## What needs to be done
The answer must be every line from the entries below that contains "came".

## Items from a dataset
※ ※ ※
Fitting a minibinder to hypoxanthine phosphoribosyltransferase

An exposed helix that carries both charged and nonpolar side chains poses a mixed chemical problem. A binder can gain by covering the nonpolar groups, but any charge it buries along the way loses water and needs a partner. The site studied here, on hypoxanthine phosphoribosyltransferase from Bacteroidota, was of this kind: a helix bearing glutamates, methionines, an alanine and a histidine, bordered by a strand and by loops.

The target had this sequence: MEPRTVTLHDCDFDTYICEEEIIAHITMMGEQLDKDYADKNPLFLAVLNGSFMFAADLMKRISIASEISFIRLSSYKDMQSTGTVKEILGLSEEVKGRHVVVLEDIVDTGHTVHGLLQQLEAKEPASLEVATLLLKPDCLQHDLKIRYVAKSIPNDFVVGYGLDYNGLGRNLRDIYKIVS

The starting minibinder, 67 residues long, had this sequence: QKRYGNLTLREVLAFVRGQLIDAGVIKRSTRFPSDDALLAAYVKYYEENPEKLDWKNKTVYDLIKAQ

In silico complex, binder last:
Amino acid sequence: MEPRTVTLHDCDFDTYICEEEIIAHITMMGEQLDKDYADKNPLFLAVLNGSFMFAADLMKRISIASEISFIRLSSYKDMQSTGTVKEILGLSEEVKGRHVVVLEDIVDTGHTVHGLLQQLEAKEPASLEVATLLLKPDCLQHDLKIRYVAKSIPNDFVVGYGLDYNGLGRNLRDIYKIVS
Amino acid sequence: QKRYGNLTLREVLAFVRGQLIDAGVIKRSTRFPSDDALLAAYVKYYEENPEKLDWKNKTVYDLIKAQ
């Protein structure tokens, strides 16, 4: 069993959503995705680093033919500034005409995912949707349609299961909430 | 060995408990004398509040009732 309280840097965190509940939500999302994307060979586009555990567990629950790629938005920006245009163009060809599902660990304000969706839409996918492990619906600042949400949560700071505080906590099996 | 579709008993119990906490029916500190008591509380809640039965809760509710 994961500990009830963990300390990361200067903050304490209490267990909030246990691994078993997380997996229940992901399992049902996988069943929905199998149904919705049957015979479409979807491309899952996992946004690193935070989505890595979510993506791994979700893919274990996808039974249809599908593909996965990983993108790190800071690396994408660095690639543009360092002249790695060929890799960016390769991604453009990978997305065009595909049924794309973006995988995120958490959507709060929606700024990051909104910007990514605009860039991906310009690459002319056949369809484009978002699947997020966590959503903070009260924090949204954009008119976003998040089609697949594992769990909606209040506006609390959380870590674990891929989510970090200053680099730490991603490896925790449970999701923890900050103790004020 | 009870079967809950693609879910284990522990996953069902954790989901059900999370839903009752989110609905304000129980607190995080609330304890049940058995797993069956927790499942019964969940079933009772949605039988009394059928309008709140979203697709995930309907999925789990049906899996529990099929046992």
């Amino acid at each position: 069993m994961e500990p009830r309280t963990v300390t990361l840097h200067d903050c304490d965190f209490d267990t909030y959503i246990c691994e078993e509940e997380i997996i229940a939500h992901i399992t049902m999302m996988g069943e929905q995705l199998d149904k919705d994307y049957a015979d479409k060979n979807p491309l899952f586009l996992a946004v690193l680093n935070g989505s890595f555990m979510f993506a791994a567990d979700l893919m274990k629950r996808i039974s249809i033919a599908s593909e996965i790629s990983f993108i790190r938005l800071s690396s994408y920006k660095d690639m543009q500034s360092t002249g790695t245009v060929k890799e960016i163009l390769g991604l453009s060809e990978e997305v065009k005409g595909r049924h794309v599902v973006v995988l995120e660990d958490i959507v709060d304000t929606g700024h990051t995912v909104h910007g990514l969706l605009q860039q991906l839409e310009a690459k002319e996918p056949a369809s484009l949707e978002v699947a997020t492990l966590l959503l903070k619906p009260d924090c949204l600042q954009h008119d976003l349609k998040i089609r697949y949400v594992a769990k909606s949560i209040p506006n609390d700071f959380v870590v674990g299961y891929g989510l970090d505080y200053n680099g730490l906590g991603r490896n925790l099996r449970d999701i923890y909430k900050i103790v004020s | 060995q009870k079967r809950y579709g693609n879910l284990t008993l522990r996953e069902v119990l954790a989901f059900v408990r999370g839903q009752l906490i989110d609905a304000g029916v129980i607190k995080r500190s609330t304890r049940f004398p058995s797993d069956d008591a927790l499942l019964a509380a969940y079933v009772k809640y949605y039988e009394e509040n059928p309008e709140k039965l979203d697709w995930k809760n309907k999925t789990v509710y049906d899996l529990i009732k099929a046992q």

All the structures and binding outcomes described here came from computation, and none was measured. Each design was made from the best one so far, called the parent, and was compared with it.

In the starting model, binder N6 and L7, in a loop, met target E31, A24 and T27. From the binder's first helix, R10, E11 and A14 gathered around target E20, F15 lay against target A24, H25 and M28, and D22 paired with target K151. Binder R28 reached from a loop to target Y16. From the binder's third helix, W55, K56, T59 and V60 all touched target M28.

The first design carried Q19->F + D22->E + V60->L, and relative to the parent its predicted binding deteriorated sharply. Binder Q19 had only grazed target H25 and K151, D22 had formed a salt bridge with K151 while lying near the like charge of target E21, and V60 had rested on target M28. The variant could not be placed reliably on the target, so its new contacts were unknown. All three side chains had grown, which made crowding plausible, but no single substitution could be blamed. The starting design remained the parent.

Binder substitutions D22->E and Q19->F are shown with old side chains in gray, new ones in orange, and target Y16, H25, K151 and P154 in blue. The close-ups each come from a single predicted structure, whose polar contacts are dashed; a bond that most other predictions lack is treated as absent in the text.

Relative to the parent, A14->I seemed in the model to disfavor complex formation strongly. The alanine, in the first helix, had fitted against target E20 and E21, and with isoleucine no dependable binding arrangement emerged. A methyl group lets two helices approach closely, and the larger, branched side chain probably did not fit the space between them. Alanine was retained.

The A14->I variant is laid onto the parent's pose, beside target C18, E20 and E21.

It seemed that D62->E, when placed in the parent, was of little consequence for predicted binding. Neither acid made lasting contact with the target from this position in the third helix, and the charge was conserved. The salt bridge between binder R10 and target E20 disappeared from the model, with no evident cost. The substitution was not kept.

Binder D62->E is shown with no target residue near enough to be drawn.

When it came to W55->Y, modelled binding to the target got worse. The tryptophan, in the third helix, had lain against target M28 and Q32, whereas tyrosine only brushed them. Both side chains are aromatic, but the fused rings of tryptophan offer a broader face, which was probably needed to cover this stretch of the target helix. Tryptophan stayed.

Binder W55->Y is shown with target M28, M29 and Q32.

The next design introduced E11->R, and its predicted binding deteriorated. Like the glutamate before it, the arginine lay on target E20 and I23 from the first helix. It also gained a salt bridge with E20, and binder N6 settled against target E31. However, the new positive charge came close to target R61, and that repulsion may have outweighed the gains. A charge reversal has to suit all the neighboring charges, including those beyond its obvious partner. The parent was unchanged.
※ ※ ※
## Answer to this problem
All the structures and binding outcomes described here came from computation, and none was measured. Each design was made from the best one so far, called the parent, and was compared with it.
When it came to W55->Y, modelled binding to the target got worse. The tryptophan, in the third helix, had lain against target M28 and Q32, whereas tyrosine only brushed them. Both side chains are aromatic, but the fused rings of tryptophan offer a broader face, which was probably needed to cover this stretch of the target helix. Tryptophan stayed.
The next design introduced E11->R, and its predicted binding deteriorated. Like the glutamate before it, the arginine lay on target E20 and I23 from the first helix. It also gained a salt bridge with E20, and binder N6 settled against target E31. However, the new positive charge came close to target R61, and that repulsion may have outweighed the gains. A charge reversal has to suit all the neighboring charges, including those beyond its obvious partner. The parent was unchanged.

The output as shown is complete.